--- Material for this task Enclosed Below ---

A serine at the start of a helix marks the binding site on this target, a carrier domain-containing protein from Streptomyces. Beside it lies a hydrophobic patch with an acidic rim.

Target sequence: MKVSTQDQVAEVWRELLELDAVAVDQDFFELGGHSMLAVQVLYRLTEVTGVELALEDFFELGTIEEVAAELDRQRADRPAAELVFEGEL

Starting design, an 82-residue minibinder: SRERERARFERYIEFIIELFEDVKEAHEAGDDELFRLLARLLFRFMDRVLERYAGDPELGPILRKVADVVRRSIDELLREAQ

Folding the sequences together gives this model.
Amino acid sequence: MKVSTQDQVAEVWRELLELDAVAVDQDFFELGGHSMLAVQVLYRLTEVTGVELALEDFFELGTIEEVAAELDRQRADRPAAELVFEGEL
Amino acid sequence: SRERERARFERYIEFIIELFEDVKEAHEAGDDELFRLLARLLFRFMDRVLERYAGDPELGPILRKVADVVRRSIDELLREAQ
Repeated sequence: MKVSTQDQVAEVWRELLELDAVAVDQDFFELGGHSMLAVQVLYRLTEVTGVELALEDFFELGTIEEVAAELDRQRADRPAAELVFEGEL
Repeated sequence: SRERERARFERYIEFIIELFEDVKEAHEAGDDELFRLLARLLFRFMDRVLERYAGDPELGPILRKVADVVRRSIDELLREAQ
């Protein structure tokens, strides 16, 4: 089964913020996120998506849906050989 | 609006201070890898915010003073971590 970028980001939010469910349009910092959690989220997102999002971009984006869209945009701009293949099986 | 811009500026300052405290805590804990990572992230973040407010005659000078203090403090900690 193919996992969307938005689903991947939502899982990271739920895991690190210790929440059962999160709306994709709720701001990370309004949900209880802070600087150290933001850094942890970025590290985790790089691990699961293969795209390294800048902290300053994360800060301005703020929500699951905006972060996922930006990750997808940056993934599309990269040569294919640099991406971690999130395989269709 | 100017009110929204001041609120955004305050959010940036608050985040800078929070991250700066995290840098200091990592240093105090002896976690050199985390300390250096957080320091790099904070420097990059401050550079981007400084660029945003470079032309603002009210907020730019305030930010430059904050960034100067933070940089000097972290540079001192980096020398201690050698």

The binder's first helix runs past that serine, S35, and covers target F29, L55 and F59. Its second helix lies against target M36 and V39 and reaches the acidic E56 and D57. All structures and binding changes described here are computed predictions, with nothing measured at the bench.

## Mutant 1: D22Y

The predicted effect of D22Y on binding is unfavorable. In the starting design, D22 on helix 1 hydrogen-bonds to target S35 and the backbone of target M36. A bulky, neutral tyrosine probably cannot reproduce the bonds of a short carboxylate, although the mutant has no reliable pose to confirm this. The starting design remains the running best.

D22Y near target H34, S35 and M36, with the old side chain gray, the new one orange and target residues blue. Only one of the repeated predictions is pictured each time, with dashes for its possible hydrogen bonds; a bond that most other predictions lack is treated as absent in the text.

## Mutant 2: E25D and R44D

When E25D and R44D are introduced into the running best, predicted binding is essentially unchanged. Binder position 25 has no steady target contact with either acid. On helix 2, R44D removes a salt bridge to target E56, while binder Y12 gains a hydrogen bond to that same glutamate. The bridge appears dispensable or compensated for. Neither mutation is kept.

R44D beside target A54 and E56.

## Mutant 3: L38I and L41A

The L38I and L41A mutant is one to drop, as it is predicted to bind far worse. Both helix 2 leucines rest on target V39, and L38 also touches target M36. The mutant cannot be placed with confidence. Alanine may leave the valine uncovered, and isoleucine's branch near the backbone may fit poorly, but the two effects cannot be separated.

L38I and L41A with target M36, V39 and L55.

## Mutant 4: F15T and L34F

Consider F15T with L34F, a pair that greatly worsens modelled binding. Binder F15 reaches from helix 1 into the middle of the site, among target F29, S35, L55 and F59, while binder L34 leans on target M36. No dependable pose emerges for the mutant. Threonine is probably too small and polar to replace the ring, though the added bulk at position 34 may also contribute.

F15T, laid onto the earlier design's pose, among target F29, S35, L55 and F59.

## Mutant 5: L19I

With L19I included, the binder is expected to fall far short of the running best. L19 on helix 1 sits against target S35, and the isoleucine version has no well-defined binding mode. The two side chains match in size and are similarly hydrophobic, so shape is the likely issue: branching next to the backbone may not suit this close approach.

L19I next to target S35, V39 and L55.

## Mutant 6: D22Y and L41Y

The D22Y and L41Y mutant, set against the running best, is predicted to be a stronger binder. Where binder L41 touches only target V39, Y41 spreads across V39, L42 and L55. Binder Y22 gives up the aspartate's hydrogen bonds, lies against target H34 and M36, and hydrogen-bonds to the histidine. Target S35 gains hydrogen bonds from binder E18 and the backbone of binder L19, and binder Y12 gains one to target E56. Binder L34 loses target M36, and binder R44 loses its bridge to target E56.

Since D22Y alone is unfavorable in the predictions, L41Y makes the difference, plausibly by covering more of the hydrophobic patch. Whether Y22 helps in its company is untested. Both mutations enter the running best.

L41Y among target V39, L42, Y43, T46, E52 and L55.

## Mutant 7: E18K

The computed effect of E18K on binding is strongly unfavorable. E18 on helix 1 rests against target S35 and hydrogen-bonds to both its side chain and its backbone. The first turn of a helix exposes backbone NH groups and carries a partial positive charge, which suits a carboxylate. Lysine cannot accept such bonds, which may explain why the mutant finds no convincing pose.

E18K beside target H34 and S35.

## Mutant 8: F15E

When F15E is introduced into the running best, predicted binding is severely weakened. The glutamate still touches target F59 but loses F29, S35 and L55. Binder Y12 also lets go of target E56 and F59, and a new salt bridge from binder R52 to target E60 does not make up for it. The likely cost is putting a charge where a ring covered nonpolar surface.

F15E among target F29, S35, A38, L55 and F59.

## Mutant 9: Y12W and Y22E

--- End of Enclosed Material for this task ---
--- Material for this task Enclosed Below ---

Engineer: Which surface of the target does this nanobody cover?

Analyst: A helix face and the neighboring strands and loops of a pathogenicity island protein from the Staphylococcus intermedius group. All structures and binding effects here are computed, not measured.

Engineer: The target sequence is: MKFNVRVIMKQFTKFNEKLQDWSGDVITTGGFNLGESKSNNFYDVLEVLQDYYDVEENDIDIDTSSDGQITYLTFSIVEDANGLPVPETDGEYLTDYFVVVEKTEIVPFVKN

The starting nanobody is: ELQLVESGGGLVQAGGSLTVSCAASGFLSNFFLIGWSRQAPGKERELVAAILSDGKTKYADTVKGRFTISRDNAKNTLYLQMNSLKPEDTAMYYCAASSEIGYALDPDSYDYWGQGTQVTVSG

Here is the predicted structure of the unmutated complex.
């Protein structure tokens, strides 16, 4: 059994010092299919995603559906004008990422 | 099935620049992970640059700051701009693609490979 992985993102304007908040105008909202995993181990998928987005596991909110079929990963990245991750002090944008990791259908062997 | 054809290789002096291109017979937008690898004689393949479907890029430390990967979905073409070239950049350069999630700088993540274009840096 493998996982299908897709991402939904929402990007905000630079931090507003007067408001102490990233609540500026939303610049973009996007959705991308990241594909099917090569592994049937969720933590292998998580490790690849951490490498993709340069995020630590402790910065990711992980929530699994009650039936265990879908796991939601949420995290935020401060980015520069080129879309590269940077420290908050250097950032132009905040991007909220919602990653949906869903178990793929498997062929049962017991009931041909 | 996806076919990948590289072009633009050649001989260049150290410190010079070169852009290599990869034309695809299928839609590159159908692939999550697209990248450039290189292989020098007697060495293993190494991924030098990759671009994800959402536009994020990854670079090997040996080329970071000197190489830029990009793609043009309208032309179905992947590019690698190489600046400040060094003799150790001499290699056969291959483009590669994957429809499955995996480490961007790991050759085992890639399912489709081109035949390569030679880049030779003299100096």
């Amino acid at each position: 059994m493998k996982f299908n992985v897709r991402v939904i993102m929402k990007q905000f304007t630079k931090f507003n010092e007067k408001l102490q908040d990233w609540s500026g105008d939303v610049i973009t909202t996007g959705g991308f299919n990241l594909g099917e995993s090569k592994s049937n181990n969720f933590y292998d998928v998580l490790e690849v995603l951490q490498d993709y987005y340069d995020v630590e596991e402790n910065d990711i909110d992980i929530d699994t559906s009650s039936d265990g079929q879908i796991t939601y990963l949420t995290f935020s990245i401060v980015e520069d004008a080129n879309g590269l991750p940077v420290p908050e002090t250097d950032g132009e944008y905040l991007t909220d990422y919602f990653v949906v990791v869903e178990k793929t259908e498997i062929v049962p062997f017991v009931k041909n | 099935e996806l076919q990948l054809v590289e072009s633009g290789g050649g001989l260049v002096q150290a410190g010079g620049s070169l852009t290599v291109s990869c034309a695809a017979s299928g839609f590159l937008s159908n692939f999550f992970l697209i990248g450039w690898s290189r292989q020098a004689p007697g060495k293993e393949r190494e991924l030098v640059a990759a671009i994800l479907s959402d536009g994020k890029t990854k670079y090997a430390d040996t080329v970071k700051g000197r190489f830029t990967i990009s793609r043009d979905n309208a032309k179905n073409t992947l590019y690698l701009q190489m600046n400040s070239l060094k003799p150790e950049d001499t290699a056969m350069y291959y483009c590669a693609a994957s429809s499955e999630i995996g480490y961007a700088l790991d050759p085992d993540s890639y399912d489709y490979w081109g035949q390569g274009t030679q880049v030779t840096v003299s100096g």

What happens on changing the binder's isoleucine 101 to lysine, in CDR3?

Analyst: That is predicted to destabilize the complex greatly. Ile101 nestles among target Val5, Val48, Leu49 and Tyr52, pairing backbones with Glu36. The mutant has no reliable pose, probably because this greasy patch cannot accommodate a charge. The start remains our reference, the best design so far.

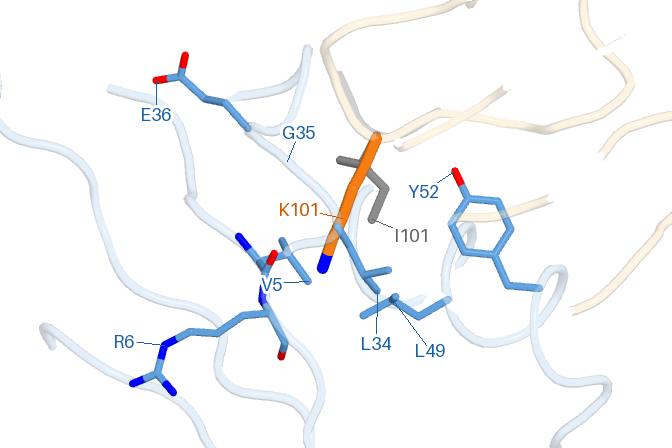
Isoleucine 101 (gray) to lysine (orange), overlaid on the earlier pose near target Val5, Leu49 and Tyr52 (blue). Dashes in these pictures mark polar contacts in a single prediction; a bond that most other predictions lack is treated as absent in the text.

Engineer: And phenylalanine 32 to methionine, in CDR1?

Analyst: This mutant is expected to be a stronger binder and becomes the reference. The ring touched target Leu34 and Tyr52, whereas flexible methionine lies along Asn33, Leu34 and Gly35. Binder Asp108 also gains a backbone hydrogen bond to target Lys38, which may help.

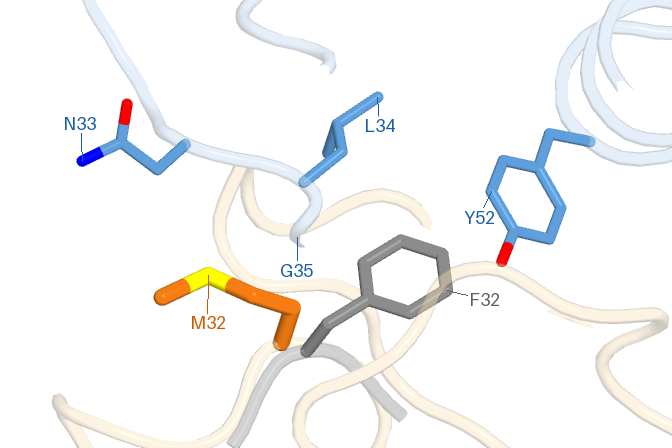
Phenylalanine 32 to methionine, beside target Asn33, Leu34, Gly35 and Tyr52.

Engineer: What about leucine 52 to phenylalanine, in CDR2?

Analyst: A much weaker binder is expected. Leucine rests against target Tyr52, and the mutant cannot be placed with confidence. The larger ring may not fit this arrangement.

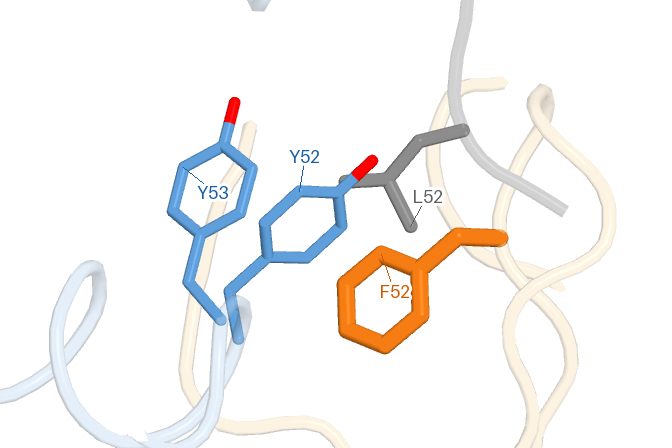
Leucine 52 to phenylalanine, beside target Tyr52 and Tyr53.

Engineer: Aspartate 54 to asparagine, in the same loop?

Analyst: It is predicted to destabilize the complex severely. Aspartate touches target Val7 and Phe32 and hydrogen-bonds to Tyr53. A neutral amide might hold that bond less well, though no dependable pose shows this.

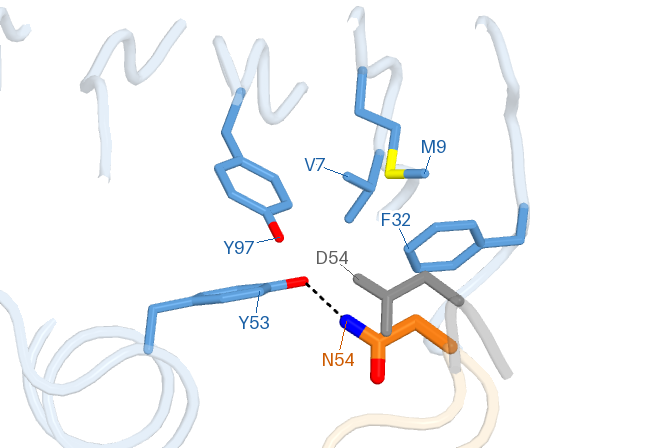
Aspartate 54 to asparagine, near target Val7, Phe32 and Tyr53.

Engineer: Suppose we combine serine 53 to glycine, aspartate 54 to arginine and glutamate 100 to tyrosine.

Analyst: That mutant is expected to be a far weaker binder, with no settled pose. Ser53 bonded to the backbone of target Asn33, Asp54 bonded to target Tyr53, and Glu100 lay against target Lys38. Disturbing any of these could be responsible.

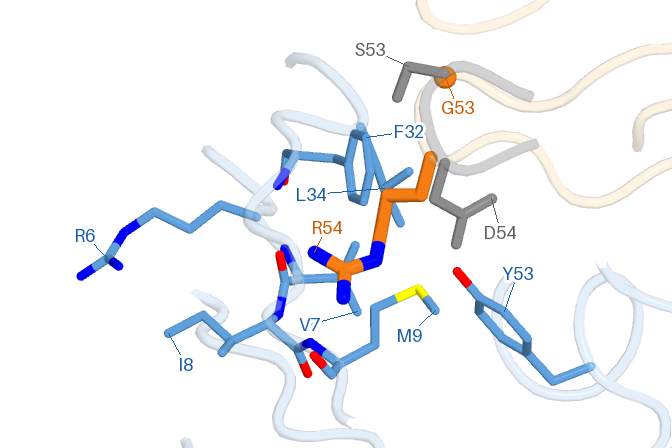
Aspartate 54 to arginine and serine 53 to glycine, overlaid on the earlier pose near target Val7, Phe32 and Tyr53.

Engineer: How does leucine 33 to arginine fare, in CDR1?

--- End of Enclosed Material for this task ---

__Your assignment__.
Restate word for word only the lines above from the line containing "Consider F15T with" to the line containing "The D22Y and", both of them included.

__Task response__.
Consider F15T with L34F, a pair that greatly worsens modelled binding. Binder F15 reaches from helix 1 into the middle of the site, among target F29, S35, L55 and F59, while binder L34 leans on target M36. No dependable pose emerges for the mutant. Threonine is probably too small and polar to replace the ring, though the added bulk at position 34 may also contribute.

F15T, laid onto the earlier design's pose, among target F29, S35, L55 and F59.

## Mutant 5: L19I

With L19I included, the binder is expected to fall far short of the running best. L19 on helix 1 sits against target S35, and the isoleucine version has no well-defined binding mode. The two side chains match in size and are similarly hydrophobic, so shape is the likely issue: branching next to the backbone may not suit this close approach.

L19I next to target S35, V39 and L55.

## Mutant 6: D22Y and L41Y

The D22Y and L41Y mutant, set against the running best, is predicted to be a stronger binder. Where binder L41 touches only target V39, Y41 spreads across V39, L42 and L55. Binder Y22 gives up the aspartate's hydrogen bonds, lies against target H34 and M36, and hydrogen-bonds to the histidine. Target S35 gains hydrogen bonds from binder E18 and the backbone of binder L19, and binder Y12 gains one to target E56. Binder L34 loses target M36, and binder R44 loses its bridge to target E56.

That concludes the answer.